Can Symbolic Chain‑of‑Thought Boost LLM Logical Reasoning?

Motivation and Background

Achieving human‑level logical reasoning is essential for artificial general intelligence, enabling systems to solve problems, make decisions, and engage in critical thinking. Although large language models (LLMs) have advanced semantic understanding, their logical reasoning remains limited and challenging, requiring strict evidence evaluation and formal deduction.

Recent efforts integrate LLMs with symbolic solvers, but they typically treat LLMs only as translators while the core reasoning relies on external tools, leading to inflexibility, information loss, and reduced interpretability.

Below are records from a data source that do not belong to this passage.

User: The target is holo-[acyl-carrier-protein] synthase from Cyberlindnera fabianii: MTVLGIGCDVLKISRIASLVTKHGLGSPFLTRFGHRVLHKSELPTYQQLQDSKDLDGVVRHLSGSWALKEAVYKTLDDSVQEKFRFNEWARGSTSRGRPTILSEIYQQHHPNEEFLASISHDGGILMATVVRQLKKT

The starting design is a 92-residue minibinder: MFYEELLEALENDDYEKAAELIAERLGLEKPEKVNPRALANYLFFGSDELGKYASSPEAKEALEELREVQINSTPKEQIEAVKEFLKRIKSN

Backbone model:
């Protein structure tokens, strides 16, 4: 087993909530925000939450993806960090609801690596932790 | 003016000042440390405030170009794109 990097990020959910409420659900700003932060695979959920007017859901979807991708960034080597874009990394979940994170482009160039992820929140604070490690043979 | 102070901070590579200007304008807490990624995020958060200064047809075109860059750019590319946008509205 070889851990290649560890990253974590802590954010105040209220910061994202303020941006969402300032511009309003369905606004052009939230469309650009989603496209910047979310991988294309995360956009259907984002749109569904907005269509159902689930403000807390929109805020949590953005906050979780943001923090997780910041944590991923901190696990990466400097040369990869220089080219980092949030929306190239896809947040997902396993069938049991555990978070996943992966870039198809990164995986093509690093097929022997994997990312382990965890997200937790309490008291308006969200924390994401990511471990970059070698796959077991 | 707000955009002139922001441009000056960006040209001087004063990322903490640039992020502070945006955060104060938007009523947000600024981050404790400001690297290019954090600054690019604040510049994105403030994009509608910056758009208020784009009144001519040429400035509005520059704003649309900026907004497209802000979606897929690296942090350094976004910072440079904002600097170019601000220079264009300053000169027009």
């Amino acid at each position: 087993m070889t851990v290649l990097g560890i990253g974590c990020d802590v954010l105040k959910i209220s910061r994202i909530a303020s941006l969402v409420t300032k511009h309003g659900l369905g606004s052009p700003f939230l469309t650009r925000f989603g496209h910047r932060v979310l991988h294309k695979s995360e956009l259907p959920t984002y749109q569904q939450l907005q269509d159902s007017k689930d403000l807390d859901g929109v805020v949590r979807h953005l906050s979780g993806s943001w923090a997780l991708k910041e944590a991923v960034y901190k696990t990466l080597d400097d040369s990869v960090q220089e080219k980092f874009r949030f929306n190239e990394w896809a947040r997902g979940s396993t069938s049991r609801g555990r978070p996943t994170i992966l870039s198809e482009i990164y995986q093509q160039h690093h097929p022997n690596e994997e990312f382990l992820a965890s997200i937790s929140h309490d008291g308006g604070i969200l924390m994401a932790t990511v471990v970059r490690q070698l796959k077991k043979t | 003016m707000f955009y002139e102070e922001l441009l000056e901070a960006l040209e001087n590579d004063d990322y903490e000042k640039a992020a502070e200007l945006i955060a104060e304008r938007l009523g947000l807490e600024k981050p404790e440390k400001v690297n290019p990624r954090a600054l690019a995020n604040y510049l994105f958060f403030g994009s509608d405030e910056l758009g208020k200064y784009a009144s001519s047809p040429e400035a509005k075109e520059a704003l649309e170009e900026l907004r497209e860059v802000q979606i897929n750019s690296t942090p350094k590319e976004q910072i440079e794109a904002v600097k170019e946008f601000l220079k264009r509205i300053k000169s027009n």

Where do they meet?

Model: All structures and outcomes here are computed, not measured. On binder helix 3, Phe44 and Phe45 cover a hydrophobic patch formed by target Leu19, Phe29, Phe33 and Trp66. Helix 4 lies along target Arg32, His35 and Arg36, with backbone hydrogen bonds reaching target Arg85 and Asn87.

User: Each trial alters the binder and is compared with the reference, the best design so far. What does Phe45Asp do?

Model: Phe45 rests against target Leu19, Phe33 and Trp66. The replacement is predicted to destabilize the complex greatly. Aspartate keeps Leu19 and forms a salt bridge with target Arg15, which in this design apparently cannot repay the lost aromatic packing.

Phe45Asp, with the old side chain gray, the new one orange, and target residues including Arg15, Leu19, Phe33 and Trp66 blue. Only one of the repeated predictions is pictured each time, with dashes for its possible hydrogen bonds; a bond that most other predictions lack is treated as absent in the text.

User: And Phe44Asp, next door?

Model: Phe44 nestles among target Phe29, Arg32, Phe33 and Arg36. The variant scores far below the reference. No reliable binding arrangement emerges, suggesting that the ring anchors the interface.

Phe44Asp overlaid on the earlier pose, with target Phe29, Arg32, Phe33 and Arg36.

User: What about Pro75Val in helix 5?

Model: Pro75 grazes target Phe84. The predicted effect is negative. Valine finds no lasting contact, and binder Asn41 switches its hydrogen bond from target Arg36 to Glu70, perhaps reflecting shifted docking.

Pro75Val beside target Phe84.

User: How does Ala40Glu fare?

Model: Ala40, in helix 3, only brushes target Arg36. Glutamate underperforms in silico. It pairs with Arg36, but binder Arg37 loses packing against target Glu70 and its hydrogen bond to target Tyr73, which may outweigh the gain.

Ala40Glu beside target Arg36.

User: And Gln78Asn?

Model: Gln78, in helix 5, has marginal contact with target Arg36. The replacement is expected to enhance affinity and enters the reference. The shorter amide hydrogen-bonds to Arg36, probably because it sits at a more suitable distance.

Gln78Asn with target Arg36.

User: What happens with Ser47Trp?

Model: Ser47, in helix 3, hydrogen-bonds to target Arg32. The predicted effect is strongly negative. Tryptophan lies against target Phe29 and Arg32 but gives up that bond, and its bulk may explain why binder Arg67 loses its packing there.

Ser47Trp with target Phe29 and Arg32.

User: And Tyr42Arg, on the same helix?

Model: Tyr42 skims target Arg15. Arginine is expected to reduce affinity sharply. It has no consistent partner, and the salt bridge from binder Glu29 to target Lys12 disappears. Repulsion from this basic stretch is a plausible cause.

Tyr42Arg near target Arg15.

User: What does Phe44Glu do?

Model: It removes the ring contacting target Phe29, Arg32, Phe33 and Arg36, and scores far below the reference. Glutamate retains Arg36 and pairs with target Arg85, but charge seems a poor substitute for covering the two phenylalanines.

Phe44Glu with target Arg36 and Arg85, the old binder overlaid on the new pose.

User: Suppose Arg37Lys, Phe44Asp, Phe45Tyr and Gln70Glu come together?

Chain‑of‑Thought (CoT) prompting encourages LLMs to articulate intermediate steps, improving reasoning reliability. However, pure CoT struggles with precise logical computation because natural‑language expressions are too abstract for rigorous logic.

SymbCoT Framework Overview

SymbCoT is a fully LLM‑based framework that eliminates external solvers. It consists of four modules:

Translator : Converts premises and questions from natural language into a structured symbolic representation.

Planner : Decomposes the original problem into manageable sub‑problems and creates a step‑by‑step plan linking premises to the query.

Solver : Executes logical inference using symbolic rules (e.g., first‑order logic, Modus Tollens) to derive an answer.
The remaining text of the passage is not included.